Extracted data entries:
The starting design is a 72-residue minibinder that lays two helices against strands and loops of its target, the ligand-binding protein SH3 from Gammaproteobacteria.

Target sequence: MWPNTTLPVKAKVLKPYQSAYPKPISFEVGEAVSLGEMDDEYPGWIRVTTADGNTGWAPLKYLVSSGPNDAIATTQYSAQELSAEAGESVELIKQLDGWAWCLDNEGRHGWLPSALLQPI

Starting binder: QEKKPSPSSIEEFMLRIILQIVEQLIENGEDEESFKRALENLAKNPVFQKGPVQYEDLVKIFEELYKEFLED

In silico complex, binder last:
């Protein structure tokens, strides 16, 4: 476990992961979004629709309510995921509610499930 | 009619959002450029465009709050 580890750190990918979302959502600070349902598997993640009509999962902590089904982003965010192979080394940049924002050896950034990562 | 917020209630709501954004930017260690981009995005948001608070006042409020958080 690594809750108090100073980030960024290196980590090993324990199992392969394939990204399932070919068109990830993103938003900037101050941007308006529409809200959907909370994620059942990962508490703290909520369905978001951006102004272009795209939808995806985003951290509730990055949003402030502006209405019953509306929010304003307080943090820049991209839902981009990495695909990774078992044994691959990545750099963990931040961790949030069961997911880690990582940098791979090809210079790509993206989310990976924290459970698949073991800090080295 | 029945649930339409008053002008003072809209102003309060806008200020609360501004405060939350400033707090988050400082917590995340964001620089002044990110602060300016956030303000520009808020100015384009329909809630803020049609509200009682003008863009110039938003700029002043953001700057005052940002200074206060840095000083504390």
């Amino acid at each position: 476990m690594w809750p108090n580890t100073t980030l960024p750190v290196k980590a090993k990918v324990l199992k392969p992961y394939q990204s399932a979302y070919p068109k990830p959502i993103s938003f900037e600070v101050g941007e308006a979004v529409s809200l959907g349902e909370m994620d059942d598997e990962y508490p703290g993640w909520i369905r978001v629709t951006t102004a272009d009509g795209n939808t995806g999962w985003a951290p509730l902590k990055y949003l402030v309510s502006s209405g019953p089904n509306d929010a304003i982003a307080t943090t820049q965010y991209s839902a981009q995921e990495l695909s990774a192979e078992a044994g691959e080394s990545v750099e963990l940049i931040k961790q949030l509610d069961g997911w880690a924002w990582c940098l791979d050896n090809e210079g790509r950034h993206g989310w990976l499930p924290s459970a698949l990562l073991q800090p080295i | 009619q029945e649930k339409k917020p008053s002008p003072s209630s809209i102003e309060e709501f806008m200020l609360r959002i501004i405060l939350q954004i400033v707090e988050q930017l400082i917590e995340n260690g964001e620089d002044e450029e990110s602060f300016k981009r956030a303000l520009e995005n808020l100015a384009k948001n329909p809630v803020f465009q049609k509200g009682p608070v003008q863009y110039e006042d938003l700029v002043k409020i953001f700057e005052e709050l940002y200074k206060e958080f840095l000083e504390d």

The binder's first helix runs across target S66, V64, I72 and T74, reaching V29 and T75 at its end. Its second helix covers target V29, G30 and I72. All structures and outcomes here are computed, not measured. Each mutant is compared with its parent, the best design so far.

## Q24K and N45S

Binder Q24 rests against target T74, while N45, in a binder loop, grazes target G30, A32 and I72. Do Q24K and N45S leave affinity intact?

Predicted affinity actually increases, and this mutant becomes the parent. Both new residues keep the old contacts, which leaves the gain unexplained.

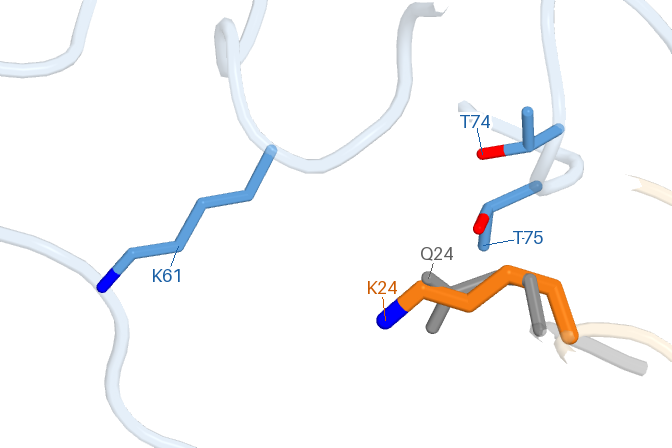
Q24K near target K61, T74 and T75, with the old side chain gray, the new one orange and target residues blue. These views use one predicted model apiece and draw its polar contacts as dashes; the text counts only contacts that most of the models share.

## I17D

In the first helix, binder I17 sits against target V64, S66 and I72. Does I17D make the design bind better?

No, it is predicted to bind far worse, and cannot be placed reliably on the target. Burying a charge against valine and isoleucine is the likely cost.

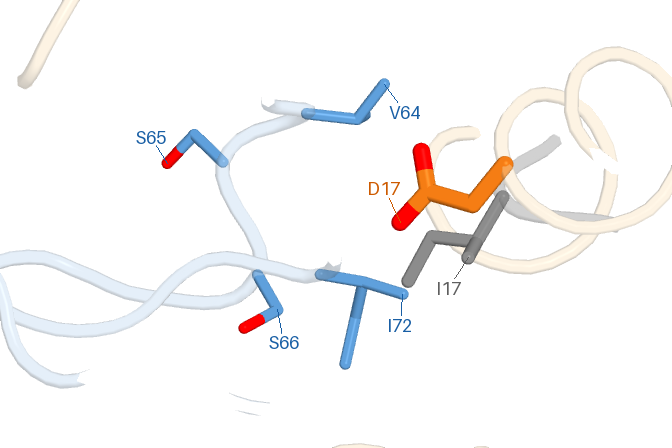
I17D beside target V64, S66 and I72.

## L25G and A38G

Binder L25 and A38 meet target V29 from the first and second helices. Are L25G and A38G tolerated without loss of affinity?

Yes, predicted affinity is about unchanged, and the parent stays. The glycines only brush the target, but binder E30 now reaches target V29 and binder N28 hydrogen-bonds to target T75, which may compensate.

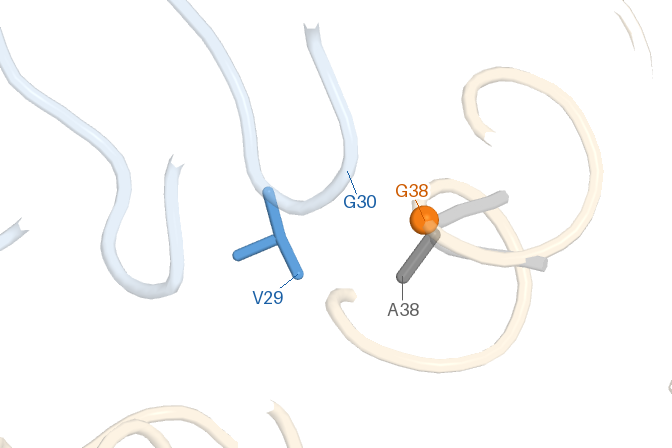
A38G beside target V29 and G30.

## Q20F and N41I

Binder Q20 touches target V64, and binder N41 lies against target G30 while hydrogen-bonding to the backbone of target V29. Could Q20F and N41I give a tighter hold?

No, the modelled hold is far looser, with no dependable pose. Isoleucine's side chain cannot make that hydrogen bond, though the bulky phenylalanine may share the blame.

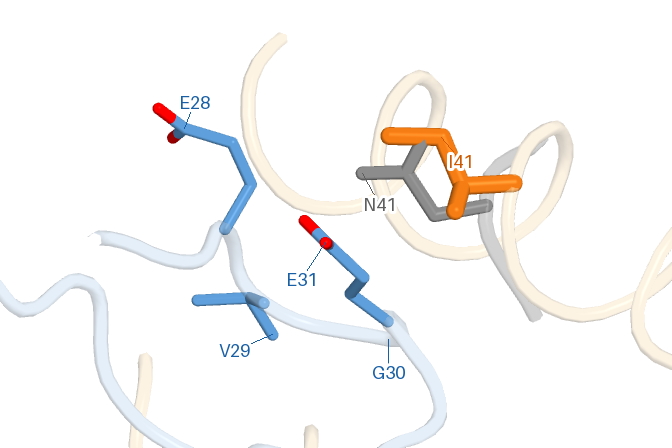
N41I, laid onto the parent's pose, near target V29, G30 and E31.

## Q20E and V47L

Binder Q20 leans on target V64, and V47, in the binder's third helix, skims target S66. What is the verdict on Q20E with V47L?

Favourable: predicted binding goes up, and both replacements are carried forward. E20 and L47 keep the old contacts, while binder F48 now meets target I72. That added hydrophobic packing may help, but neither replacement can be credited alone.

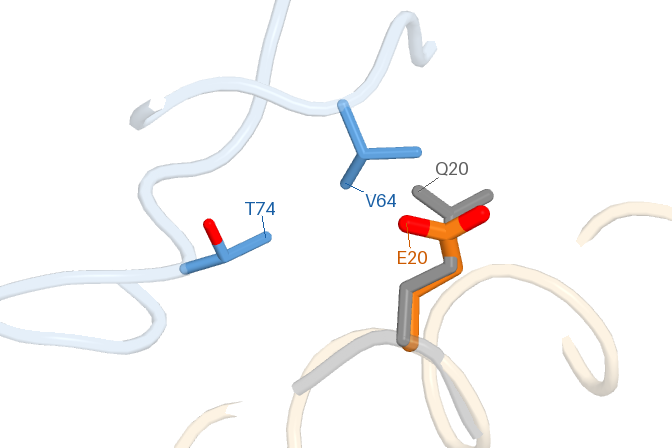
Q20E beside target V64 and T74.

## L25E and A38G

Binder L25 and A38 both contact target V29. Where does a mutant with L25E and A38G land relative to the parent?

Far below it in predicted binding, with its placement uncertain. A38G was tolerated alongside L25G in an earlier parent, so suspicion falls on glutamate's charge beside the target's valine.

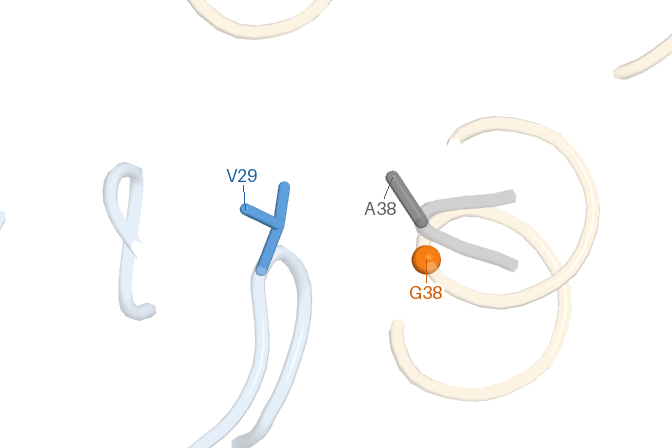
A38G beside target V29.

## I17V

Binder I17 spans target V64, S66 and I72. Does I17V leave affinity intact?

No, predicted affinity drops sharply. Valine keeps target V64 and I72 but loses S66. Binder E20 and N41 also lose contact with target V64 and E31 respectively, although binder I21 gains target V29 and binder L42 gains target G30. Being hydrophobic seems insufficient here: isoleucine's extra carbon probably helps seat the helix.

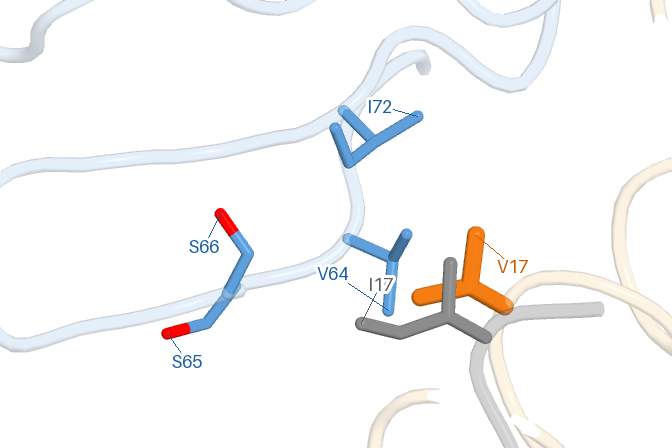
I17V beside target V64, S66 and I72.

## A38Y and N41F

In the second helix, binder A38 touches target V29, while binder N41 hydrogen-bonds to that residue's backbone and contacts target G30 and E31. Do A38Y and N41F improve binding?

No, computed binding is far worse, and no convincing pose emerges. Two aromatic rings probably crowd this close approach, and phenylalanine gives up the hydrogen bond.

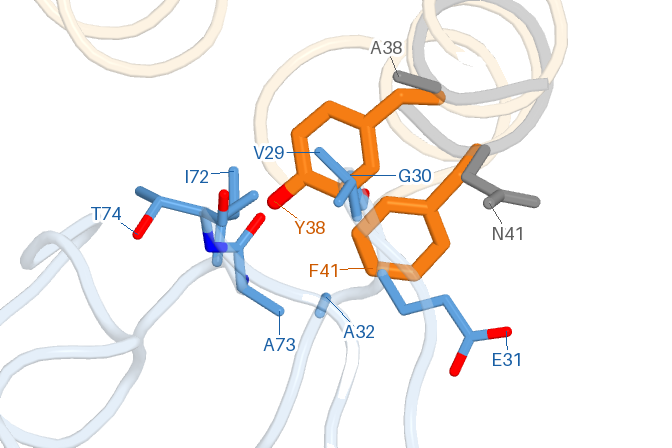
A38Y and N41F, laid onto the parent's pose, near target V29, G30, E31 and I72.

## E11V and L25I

[HOW TO COMPLETE THIS TASK]: From the data above, output exactly the lines between the one containing "A38G beside target V29 and G30." and the one containing "Binder Q20 touches", counting both of them.

[RESPONSE TO THIS EXERCISE]:
A38G beside target V29 and G30.

## Q20F and N41I

Binder Q20 touches target V64, and binder N41 lies against target G30 while hydrogen-bonding to the backbone of target V29. Could Q20F and N41I give a tighter hold?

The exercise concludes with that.